Like the rest of America, he will have to “wait and see,” he said. “He could still turn out to be a bum.”
– Joe Walker
Young Black Republican Bucks the Trend
Jimmy Toussaint is neither old, nor white, nor conservative. He is Republican.
“I’m 23 years old, I’m black, I go to Brooklyn College,” Toussaint said. “I’m humble and I don’t look like Uncle Tom. People are confused.”
Toussaint cut classes yesterday to work the polling station at Public School 179 in Kensington, Brooklyn. A steady stream of voters filed in, but all was orderly and mellow at mid-morning.
Standing at 6 feet and 3 inches tall, Toussaint’s square shoulders filled the gray corduroy blazer he wore over his cream, blue and red sweater. A blue and red scarf hung in a knot around his neck. His eyes looked tired.
“I’ve been here since 5:30 a.m.,” he said. He voted for his first time yesterday, for Senator John McCain.
“It felt good, but I know McCain isn’t going to win in New York,” he said. “ I voted anyway, just to show some promise for Republicans in New York City.”
Toussaint’s friend, the president of the Brooklyn Young Republicans Club, had enlisted Toussaint as a volunteer the night before the election. He was one of only three Republican poll workers present.

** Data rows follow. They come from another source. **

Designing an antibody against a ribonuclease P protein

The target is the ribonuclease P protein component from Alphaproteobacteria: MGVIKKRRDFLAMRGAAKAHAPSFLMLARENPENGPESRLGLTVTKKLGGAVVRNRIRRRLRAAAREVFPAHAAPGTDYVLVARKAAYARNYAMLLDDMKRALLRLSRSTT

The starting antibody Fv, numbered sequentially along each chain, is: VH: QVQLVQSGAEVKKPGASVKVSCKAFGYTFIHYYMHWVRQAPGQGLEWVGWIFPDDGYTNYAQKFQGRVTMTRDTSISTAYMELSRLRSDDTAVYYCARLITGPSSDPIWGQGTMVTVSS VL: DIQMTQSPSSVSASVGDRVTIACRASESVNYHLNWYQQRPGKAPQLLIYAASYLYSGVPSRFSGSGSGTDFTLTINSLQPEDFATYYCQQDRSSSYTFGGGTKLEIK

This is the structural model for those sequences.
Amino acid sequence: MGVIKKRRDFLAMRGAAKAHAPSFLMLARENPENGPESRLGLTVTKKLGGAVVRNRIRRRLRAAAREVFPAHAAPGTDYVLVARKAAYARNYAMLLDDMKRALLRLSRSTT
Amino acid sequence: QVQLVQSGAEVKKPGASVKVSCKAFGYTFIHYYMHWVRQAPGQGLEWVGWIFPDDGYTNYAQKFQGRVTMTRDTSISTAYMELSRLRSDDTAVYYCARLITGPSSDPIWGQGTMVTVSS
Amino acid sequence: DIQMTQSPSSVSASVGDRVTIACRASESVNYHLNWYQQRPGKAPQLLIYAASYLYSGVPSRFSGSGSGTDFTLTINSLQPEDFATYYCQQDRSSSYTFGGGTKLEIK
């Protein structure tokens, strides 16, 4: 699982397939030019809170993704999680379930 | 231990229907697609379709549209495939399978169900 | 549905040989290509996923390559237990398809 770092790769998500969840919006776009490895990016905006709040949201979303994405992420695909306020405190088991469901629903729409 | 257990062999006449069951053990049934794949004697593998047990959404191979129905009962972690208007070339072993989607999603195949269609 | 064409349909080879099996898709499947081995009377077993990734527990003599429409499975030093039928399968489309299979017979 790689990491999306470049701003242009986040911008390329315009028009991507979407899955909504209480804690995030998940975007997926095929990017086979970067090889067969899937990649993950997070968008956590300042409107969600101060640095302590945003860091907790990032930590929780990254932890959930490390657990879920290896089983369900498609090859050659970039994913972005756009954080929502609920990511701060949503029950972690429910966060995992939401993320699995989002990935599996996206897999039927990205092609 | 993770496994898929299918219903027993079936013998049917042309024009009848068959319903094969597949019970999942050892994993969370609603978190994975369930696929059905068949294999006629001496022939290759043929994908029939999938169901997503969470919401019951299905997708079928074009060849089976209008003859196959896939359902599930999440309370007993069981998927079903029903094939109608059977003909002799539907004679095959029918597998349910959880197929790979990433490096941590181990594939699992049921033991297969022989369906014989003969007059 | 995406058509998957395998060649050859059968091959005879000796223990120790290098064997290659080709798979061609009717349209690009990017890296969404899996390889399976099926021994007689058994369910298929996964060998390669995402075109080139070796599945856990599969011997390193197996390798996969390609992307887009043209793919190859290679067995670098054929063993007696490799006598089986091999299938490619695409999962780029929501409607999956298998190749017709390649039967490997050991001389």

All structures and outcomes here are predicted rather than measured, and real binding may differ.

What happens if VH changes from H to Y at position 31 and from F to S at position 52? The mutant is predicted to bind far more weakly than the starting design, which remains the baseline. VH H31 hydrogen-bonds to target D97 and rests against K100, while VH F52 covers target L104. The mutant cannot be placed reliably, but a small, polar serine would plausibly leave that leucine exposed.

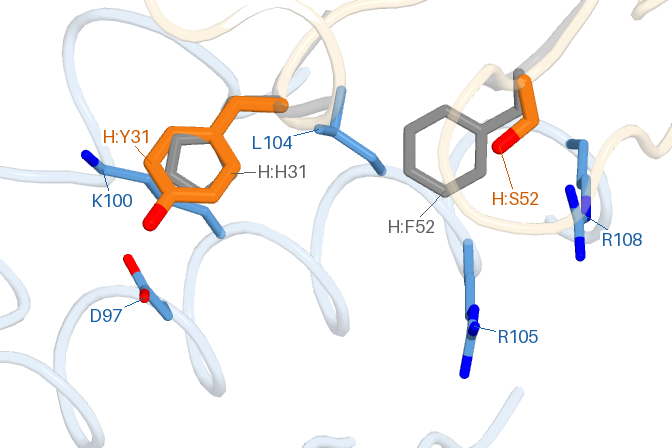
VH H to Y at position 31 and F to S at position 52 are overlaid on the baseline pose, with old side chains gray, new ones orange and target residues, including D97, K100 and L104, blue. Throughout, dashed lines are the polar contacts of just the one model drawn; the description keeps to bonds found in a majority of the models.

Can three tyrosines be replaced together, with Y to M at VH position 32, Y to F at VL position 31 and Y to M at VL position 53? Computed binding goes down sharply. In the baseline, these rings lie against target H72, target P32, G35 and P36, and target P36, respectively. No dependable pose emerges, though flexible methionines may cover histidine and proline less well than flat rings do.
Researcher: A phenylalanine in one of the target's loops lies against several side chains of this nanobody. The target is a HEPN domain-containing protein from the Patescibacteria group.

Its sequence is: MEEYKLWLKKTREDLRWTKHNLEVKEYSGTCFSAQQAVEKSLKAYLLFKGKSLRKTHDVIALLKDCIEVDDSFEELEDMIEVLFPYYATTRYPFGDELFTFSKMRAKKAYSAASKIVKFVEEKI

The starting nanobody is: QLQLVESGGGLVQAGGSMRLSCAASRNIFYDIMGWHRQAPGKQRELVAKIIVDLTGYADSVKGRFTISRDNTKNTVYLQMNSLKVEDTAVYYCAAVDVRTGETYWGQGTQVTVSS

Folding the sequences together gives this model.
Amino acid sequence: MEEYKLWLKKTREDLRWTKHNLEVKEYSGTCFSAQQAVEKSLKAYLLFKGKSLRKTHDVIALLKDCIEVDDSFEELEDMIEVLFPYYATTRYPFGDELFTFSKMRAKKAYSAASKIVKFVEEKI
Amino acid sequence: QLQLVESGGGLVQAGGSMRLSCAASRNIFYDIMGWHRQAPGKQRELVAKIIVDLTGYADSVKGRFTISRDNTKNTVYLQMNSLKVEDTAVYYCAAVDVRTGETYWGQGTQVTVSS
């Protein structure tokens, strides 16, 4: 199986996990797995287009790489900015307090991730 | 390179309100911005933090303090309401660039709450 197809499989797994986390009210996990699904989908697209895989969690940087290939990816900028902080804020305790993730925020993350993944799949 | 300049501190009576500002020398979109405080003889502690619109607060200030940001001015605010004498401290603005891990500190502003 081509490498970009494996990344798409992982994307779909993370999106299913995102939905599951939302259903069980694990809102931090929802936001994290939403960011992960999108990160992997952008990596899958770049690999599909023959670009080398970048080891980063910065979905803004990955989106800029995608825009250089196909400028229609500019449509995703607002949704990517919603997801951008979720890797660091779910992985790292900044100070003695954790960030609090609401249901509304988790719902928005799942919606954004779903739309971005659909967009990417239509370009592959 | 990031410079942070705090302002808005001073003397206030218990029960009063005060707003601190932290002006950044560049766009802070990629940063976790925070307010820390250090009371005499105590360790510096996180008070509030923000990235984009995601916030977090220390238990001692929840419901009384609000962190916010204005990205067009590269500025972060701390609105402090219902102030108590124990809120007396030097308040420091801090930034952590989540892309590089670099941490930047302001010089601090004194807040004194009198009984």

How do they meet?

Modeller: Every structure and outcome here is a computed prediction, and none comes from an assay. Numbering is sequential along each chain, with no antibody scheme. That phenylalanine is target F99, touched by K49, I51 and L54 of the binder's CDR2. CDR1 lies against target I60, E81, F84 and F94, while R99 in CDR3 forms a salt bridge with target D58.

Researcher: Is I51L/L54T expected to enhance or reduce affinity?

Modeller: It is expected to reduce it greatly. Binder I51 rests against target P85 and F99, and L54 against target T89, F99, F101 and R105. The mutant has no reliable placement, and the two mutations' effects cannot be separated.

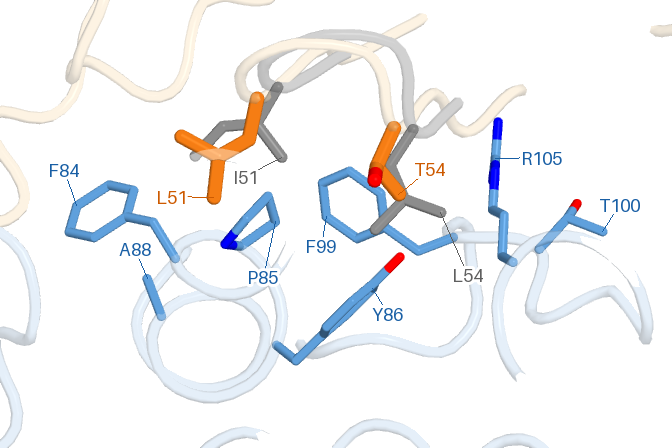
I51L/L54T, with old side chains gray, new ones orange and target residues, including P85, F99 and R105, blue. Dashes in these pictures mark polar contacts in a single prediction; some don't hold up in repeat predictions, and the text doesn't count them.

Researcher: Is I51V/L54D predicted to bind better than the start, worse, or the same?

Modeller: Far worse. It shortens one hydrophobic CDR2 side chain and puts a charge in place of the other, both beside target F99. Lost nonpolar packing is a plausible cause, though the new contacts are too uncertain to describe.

The young Haitian American was born in Flatbush, Brooklyn and has been a Republican for the last three and a half years. “The idea that Republicans are only for rich white men is so misguided, and that is largely to the fault of the Republican Party, especially here in New York,” he said.
“I discovered that I was a Republican when I looked into the history of the party, which was founded by slavery abolitionists,” Toussaint said. “Before that, I didn’t know much about the Republican Party. I affiliated with Democrats because the majority of people around me were Democrats.”
Toussaint aspires to become a marine and would be happy to report to Senator McCain as commander in chief, he said.
“I think McCain is going to win and a lot of the Republican states are going to stay Republican,” he said. “I’m pretty optimistic. If we get Pennsylvania, Florida and Ohio we’re okay.”